### EXERCISE BRIEF:
Among the entries below, find each line holding "PETLYEVVRDFLHAVRWFRFELSIALRDLRAAGIGNGAARREFRRRLRELLRDLRRATREFRRRFRRVVRA" and return it.
[Opening SOURCE INFORMATION section]
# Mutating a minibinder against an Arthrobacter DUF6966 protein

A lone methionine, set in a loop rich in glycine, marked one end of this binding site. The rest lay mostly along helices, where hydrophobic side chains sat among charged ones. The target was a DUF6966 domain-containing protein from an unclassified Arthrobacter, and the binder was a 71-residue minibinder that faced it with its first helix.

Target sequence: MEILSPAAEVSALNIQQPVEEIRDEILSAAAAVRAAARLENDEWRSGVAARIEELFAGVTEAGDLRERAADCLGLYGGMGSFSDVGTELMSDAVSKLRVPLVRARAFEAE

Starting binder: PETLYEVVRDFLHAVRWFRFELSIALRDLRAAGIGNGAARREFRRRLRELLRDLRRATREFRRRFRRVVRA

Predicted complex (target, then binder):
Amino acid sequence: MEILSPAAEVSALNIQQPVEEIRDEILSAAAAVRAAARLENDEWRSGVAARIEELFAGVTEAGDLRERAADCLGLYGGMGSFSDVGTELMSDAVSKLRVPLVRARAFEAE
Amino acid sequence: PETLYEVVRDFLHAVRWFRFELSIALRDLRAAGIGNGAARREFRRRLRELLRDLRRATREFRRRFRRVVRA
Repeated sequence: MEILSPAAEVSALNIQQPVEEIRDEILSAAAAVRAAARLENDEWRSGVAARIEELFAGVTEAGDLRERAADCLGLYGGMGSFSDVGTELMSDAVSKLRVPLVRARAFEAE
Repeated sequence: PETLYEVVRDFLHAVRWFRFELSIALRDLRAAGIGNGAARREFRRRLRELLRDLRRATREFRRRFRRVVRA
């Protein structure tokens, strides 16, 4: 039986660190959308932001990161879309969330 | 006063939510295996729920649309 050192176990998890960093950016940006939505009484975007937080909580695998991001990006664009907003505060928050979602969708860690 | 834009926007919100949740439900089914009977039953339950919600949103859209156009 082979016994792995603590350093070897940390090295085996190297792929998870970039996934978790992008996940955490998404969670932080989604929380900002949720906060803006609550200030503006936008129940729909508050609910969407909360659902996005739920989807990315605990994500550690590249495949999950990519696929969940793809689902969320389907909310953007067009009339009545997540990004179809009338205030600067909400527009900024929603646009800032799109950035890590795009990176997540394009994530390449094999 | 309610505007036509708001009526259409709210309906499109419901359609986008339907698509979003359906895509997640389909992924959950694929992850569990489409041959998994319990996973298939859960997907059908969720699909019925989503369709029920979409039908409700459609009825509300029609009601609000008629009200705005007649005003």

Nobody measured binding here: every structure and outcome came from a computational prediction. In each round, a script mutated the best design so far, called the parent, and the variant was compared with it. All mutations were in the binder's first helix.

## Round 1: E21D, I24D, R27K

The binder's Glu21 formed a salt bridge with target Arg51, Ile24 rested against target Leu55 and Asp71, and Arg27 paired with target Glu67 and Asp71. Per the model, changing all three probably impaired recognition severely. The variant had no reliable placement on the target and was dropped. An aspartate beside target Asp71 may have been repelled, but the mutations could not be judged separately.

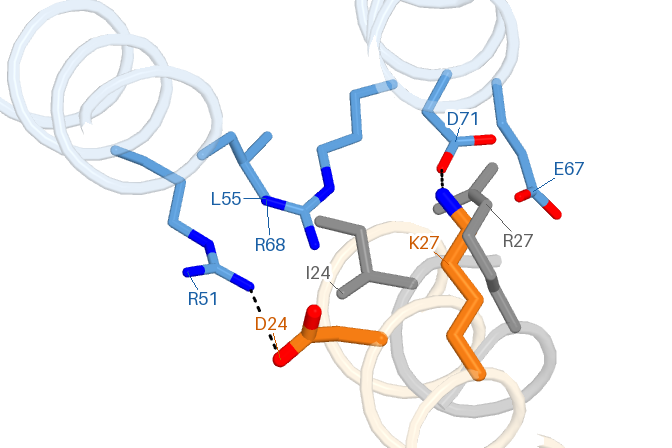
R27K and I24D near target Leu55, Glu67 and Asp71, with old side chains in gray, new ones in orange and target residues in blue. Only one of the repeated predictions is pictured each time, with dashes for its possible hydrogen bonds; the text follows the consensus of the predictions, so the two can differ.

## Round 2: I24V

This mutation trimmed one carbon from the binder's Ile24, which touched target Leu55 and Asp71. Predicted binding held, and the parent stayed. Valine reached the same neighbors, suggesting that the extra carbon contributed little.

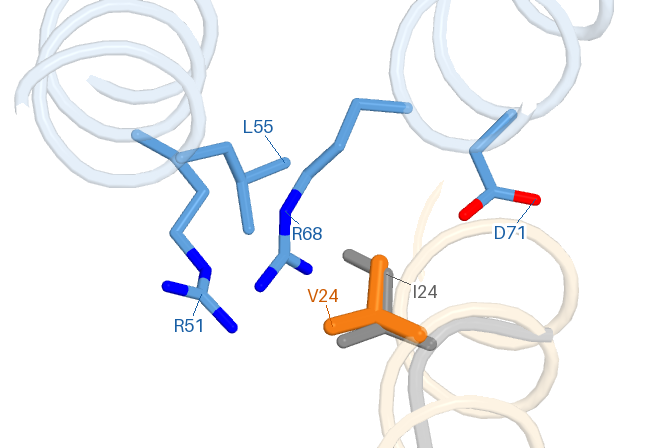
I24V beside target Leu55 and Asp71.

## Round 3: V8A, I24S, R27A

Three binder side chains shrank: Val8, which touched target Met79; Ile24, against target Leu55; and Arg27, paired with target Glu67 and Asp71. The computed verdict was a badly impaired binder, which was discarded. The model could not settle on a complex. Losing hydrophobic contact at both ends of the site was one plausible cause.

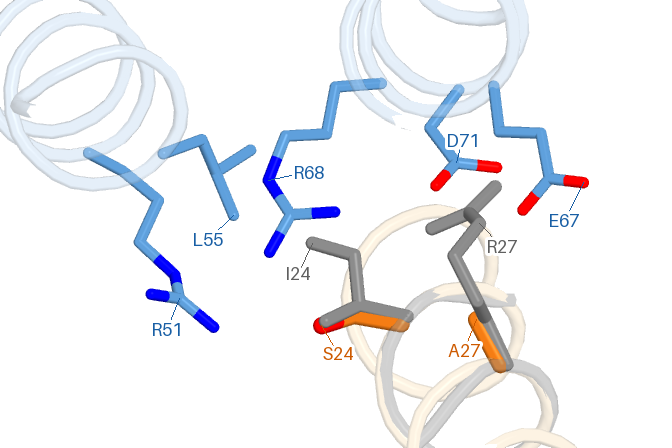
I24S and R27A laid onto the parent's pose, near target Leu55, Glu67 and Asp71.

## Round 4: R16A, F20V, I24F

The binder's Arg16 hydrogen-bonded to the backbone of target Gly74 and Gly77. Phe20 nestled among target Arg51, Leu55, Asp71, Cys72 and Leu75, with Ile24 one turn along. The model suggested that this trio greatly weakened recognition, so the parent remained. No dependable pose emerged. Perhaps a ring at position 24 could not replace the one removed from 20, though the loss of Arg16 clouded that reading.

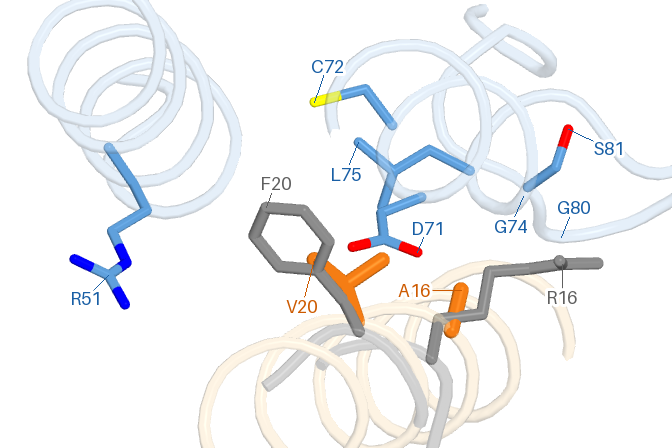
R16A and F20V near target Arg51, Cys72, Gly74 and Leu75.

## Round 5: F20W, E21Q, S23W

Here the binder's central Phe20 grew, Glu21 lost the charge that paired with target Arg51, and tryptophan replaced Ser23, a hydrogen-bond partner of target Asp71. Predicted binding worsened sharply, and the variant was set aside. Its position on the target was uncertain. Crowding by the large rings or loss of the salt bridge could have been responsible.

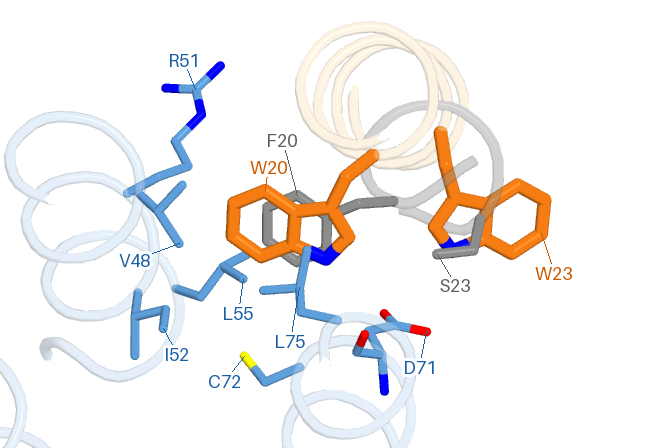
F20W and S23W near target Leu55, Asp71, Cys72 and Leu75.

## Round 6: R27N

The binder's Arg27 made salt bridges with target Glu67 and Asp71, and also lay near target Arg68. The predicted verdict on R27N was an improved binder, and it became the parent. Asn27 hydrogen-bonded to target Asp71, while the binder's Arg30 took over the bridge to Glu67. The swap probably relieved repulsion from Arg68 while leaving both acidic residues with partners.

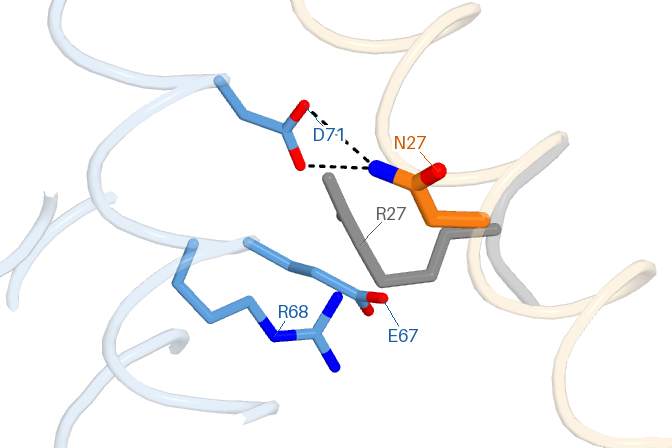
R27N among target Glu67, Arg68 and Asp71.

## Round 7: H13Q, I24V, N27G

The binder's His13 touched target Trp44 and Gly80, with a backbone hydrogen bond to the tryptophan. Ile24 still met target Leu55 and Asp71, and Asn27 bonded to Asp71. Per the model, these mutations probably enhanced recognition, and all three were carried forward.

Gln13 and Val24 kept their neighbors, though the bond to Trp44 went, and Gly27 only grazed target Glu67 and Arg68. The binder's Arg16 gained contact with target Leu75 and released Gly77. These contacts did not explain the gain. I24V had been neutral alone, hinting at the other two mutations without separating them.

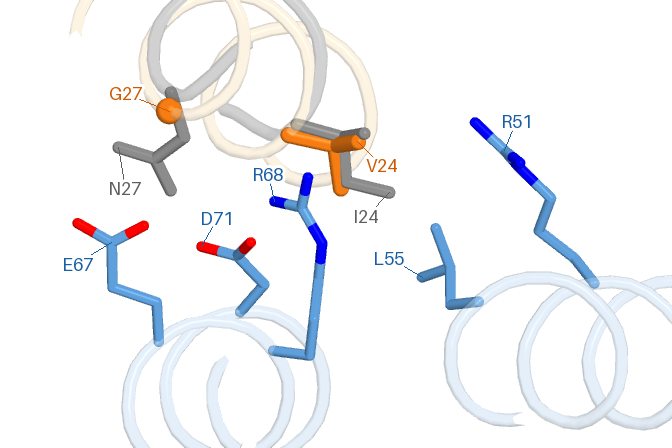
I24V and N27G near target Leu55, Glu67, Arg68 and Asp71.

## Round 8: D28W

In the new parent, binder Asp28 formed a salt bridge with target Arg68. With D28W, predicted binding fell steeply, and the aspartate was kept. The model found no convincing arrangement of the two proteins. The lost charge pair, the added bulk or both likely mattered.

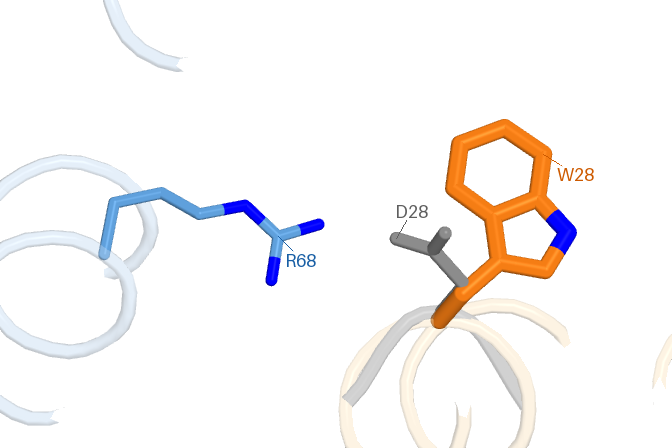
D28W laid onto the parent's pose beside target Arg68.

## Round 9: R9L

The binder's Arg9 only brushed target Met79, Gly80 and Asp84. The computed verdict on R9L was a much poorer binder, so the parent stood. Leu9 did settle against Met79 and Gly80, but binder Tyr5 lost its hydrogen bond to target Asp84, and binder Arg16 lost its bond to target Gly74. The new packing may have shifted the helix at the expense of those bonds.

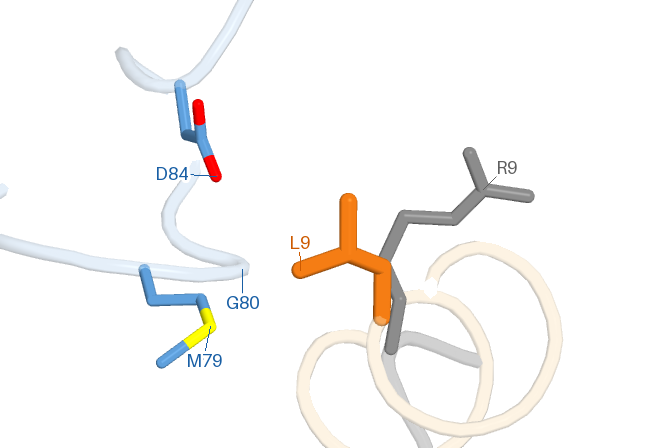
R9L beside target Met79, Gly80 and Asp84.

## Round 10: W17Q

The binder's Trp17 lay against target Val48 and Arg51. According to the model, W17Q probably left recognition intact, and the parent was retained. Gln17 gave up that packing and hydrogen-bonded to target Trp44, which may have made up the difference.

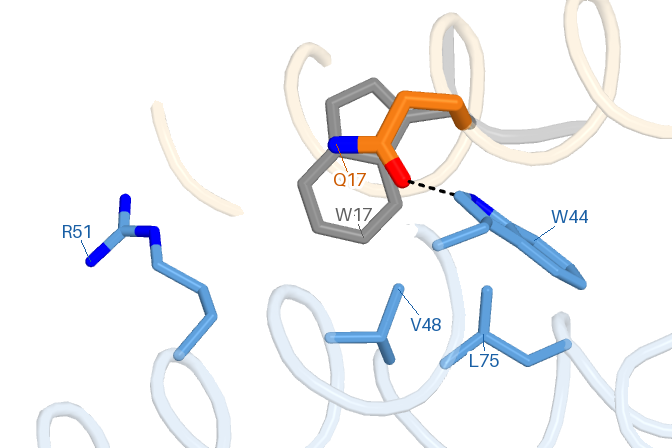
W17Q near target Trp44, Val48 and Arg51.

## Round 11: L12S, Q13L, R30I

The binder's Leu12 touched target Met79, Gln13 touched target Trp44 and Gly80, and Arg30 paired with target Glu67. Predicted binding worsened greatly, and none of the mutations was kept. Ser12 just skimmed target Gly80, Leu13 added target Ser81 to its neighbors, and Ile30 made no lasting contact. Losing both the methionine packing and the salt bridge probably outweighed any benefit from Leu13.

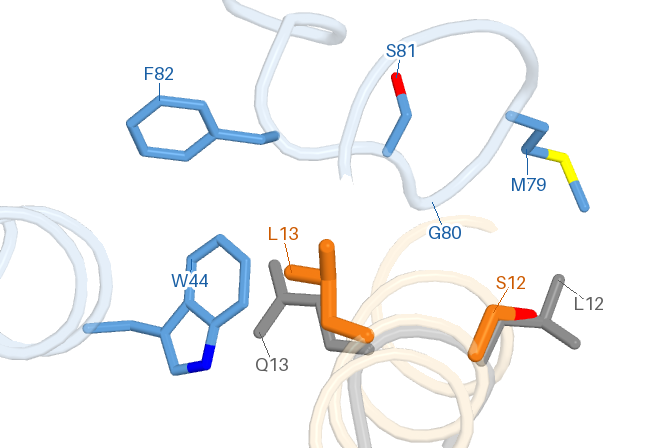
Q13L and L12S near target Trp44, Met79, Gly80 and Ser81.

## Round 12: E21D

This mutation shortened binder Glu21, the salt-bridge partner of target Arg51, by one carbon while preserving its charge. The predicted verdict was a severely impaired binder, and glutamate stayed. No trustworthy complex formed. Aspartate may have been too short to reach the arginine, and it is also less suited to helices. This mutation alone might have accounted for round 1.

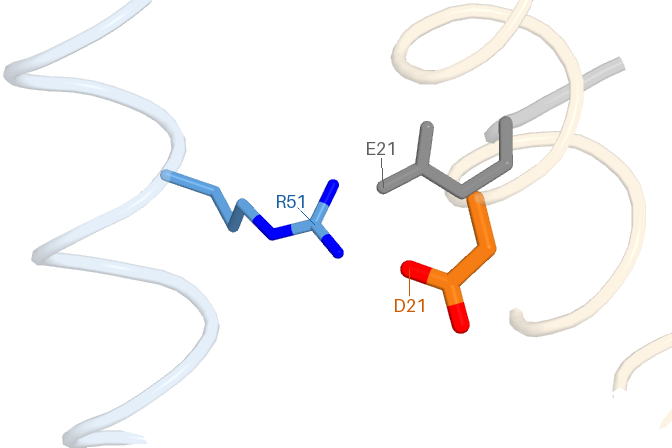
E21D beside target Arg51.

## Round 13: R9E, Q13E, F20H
[Closing SOURCE INFORMATION section]
### REPLY:
Starting binder: PETLYEVVRDFLHAVRWFRFELSIALRDLRAAGIGNGAARREFRRRLRELLRDLRRATREFRRRFRRVVRA
Amino acid sequence: PETLYEVVRDFLHAVRWFRFELSIALRDLRAAGIGNGAARREFRRRLRELLRDLRRATREFRRRFRRVVRA
Repeated sequence: PETLYEVVRDFLHAVRWFRFELSIALRDLRAAGIGNGAARREFRRRLRELLRDLRRATREFRRRFRRVVRA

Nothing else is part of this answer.